_Source records_
........
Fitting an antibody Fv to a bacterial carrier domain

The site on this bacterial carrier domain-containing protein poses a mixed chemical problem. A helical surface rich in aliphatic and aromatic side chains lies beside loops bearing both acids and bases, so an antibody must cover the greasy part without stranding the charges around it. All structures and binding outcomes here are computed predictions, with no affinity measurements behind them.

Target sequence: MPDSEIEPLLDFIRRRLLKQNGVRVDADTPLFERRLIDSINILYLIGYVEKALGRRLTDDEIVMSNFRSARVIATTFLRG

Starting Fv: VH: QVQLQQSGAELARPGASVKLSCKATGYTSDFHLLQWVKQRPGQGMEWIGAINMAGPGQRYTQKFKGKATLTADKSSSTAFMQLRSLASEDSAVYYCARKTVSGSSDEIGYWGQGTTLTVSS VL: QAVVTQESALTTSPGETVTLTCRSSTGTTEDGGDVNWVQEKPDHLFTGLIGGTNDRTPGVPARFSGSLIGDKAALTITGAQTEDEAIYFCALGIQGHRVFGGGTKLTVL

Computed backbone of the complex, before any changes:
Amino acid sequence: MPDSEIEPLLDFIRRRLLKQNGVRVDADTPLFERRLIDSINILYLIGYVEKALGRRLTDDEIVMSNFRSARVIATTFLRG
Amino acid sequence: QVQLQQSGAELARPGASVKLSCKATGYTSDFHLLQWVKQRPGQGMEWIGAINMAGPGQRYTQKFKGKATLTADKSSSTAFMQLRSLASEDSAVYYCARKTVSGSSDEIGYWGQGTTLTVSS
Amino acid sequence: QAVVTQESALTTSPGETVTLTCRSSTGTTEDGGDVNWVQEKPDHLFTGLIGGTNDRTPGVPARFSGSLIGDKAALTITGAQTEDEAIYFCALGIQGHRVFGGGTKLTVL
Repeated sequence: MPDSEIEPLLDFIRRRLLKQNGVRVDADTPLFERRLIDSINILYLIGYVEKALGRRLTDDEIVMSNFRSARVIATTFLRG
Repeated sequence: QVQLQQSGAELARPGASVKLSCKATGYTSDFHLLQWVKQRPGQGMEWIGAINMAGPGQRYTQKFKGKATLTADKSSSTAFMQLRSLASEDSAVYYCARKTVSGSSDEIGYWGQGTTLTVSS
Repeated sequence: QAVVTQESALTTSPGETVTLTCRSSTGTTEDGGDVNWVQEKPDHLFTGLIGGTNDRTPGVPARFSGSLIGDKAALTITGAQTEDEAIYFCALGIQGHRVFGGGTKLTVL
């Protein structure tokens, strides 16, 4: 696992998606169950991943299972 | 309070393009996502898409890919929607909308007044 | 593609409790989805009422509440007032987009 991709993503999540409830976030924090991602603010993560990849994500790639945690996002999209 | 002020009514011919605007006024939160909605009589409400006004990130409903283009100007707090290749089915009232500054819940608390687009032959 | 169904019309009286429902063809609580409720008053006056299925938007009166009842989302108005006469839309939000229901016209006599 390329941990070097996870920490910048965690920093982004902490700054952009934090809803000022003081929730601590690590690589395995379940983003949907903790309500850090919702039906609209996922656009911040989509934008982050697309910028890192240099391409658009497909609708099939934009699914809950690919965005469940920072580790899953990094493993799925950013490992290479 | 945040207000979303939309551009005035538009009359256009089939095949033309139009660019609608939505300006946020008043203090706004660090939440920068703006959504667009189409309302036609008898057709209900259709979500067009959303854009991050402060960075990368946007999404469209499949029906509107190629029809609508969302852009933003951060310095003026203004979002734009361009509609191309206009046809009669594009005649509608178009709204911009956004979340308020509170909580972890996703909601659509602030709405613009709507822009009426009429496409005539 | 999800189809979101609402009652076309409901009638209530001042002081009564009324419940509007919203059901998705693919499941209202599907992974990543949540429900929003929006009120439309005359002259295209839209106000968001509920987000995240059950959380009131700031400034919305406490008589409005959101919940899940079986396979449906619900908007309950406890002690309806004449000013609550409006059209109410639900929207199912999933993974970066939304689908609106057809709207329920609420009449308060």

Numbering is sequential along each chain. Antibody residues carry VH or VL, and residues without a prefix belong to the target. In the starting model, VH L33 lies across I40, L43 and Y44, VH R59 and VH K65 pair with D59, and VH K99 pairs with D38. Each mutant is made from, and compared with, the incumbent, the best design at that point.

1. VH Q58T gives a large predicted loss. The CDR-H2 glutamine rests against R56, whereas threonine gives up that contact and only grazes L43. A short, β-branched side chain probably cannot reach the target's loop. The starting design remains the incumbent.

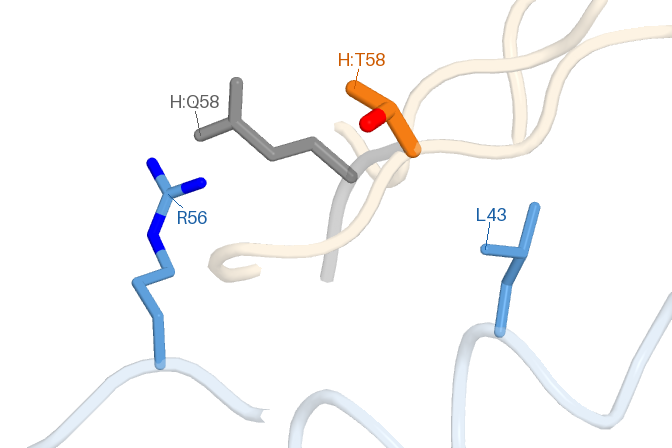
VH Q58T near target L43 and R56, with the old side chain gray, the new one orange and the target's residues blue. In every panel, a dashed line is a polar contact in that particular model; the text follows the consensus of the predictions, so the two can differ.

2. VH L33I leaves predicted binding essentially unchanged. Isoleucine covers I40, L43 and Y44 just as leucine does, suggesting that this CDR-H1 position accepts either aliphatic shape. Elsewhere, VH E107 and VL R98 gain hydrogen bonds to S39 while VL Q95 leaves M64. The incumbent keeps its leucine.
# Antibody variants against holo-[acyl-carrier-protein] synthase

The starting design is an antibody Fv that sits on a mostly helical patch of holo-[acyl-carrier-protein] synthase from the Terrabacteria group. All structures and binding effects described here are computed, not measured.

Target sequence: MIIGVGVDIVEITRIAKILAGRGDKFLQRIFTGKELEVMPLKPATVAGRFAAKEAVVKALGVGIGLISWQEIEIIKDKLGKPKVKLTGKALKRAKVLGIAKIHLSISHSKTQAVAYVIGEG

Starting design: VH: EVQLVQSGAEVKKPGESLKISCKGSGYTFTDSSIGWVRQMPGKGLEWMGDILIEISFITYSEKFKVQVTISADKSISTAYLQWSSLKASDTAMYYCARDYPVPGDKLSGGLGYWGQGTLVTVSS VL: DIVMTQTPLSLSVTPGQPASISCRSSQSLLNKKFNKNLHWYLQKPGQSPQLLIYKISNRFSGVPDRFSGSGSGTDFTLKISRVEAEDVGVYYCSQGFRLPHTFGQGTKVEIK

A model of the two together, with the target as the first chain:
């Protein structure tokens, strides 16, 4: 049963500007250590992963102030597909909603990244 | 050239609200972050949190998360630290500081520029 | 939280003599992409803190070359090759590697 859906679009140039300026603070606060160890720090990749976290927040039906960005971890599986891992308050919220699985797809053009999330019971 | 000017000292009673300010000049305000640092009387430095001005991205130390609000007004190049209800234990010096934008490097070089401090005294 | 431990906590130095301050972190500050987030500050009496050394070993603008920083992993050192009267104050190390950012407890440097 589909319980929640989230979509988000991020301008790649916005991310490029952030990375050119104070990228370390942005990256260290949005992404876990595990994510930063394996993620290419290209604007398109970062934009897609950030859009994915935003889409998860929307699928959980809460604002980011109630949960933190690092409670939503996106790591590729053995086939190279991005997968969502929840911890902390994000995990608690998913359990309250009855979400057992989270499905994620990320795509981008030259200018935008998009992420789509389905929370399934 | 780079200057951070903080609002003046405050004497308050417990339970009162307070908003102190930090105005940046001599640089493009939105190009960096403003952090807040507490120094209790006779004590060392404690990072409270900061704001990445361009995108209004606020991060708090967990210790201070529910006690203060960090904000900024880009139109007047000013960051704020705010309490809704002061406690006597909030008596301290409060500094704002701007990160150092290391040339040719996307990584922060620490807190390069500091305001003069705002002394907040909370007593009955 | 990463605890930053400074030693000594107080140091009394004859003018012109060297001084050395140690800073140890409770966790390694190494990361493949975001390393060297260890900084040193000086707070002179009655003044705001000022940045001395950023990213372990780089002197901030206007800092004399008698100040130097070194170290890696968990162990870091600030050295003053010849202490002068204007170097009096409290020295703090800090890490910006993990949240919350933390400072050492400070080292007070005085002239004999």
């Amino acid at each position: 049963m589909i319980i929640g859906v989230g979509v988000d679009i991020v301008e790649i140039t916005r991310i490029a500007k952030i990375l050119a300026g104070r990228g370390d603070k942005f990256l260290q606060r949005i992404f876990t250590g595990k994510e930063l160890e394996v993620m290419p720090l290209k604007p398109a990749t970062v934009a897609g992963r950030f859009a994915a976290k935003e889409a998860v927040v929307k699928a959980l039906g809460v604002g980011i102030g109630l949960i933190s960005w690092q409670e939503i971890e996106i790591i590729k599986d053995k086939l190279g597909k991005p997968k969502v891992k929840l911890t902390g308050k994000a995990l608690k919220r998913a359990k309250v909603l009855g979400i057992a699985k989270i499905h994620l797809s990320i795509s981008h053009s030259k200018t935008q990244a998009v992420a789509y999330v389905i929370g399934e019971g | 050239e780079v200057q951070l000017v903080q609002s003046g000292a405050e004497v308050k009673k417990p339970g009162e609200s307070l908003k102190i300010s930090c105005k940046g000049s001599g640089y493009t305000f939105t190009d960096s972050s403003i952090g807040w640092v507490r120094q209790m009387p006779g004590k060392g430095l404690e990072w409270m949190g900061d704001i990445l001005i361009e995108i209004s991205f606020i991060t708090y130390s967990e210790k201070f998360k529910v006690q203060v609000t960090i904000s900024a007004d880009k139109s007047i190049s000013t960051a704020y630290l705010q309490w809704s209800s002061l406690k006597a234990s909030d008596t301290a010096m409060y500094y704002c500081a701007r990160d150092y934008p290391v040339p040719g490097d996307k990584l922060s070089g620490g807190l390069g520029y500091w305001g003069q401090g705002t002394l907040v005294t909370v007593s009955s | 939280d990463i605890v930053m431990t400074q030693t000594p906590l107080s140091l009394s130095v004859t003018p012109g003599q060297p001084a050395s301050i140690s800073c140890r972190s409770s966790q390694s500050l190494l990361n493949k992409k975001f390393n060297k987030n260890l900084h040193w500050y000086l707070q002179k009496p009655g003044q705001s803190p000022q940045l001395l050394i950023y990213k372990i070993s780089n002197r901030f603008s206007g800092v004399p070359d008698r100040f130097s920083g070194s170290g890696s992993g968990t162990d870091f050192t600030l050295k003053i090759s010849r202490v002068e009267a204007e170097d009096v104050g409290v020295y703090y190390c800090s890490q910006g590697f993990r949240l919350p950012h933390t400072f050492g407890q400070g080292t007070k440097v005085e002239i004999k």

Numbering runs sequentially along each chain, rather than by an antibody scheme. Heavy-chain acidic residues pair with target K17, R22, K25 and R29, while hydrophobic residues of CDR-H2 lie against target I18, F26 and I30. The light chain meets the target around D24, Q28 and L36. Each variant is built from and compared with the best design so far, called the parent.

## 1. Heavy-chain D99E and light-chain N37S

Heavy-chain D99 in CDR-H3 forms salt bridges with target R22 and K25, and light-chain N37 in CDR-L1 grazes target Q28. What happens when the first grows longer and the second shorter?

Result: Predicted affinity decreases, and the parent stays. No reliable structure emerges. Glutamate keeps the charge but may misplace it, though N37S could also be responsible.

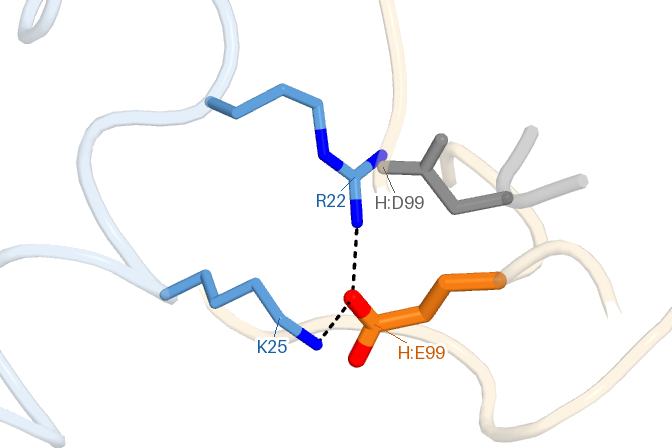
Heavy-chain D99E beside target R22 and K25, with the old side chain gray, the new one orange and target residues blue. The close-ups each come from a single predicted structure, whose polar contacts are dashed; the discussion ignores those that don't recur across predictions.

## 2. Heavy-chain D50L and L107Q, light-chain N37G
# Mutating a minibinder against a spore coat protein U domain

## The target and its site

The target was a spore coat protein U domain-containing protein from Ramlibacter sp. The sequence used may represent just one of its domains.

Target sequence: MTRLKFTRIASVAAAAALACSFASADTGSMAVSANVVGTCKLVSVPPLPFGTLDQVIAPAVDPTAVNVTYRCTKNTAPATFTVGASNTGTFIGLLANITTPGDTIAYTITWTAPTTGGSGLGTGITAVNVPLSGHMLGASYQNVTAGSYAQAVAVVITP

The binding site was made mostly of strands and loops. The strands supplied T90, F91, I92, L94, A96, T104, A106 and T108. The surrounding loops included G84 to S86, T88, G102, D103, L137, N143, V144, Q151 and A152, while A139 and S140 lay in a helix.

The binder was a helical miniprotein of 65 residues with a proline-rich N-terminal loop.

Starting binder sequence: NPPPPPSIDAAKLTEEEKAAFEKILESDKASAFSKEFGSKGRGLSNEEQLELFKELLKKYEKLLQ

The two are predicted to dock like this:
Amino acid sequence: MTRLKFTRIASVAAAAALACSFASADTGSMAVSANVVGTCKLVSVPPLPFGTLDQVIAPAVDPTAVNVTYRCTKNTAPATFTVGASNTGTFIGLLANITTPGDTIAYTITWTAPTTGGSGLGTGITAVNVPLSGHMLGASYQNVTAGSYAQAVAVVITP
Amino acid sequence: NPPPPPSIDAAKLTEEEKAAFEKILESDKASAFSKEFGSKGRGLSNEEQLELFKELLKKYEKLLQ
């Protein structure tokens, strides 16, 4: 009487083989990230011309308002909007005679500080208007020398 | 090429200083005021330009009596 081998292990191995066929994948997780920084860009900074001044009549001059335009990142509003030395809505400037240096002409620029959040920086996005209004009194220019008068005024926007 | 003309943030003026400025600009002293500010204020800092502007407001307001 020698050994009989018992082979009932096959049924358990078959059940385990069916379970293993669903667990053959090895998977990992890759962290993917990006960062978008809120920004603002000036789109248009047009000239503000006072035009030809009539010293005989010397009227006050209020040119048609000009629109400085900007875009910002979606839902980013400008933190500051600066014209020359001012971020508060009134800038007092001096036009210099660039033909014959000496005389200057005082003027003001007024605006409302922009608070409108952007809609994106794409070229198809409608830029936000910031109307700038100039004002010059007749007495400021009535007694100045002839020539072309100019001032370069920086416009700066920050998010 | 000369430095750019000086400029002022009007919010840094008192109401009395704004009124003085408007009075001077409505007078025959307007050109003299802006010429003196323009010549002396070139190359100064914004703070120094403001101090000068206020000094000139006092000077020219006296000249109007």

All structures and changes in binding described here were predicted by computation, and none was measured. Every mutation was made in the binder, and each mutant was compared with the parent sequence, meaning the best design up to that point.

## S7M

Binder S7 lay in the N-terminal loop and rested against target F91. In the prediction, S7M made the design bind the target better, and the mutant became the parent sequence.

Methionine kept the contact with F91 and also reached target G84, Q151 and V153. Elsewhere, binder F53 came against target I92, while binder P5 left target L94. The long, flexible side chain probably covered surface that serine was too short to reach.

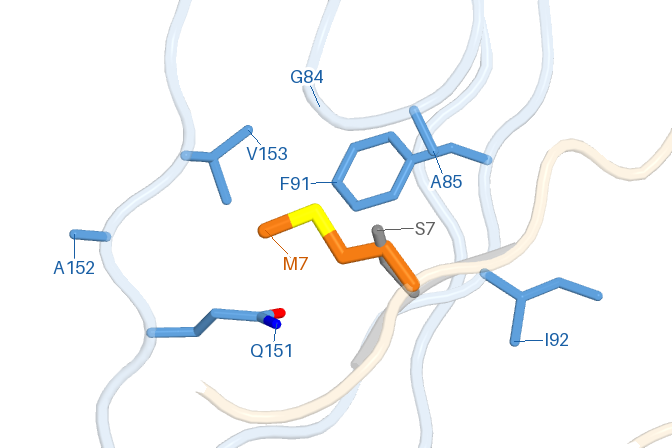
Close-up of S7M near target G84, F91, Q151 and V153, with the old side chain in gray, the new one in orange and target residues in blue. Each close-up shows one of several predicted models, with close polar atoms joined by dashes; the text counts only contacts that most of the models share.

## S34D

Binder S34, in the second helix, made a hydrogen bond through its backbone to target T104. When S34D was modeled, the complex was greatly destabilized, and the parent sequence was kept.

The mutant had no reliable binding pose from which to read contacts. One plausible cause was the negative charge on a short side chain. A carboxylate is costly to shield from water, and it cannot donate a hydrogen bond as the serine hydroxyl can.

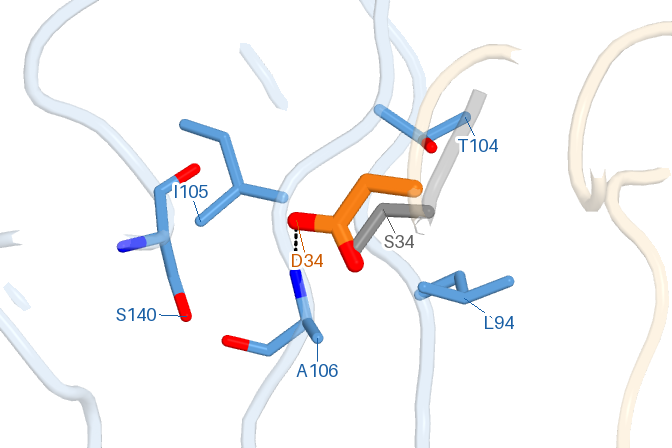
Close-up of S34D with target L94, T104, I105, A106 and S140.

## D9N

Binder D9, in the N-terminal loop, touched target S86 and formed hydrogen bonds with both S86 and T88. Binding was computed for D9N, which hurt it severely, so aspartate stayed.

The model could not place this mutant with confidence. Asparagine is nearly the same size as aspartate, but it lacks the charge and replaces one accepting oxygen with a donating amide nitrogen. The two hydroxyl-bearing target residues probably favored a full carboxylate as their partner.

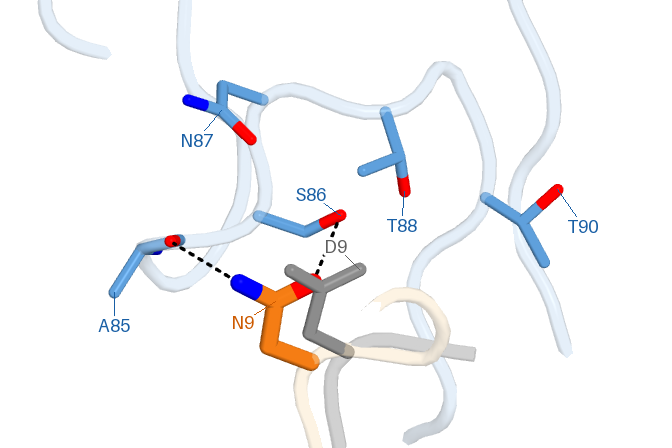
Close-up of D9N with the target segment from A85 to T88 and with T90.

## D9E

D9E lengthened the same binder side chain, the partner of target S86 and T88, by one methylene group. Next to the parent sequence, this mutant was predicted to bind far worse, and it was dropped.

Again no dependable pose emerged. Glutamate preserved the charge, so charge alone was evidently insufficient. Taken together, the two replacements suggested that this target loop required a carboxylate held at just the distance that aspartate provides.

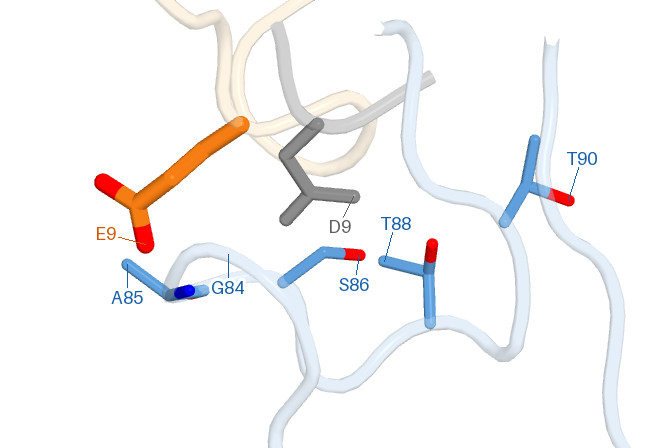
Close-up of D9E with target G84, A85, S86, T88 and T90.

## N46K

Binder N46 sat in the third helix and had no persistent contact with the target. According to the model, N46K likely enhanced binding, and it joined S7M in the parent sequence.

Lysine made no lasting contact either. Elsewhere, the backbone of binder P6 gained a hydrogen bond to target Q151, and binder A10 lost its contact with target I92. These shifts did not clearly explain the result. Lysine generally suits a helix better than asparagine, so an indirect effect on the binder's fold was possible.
........
_Work to be completed_
All lines that include the word "without" must be copied from the material above.

_Answer section_
The site on this bacterial carrier domain-containing protein poses a mixed chemical problem. A helical surface rich in aliphatic and aromatic side chains lies beside loops bearing both acids and bases, so an antibody must cover the greasy part without stranding the charges around it. All structures and binding outcomes here are computed predictions, with no affinity measurements behind them.
Numbering is sequential along each chain. Antibody residues carry VH or VL, and residues without a prefix belong to the target. In the starting model, VH L33 lies across I40, L43 and Y44, VH R59 and VH K65 pair with D59, and VH K99 pairs with D38. Each mutant is made from, and compared with, the incumbent, the best design at that point.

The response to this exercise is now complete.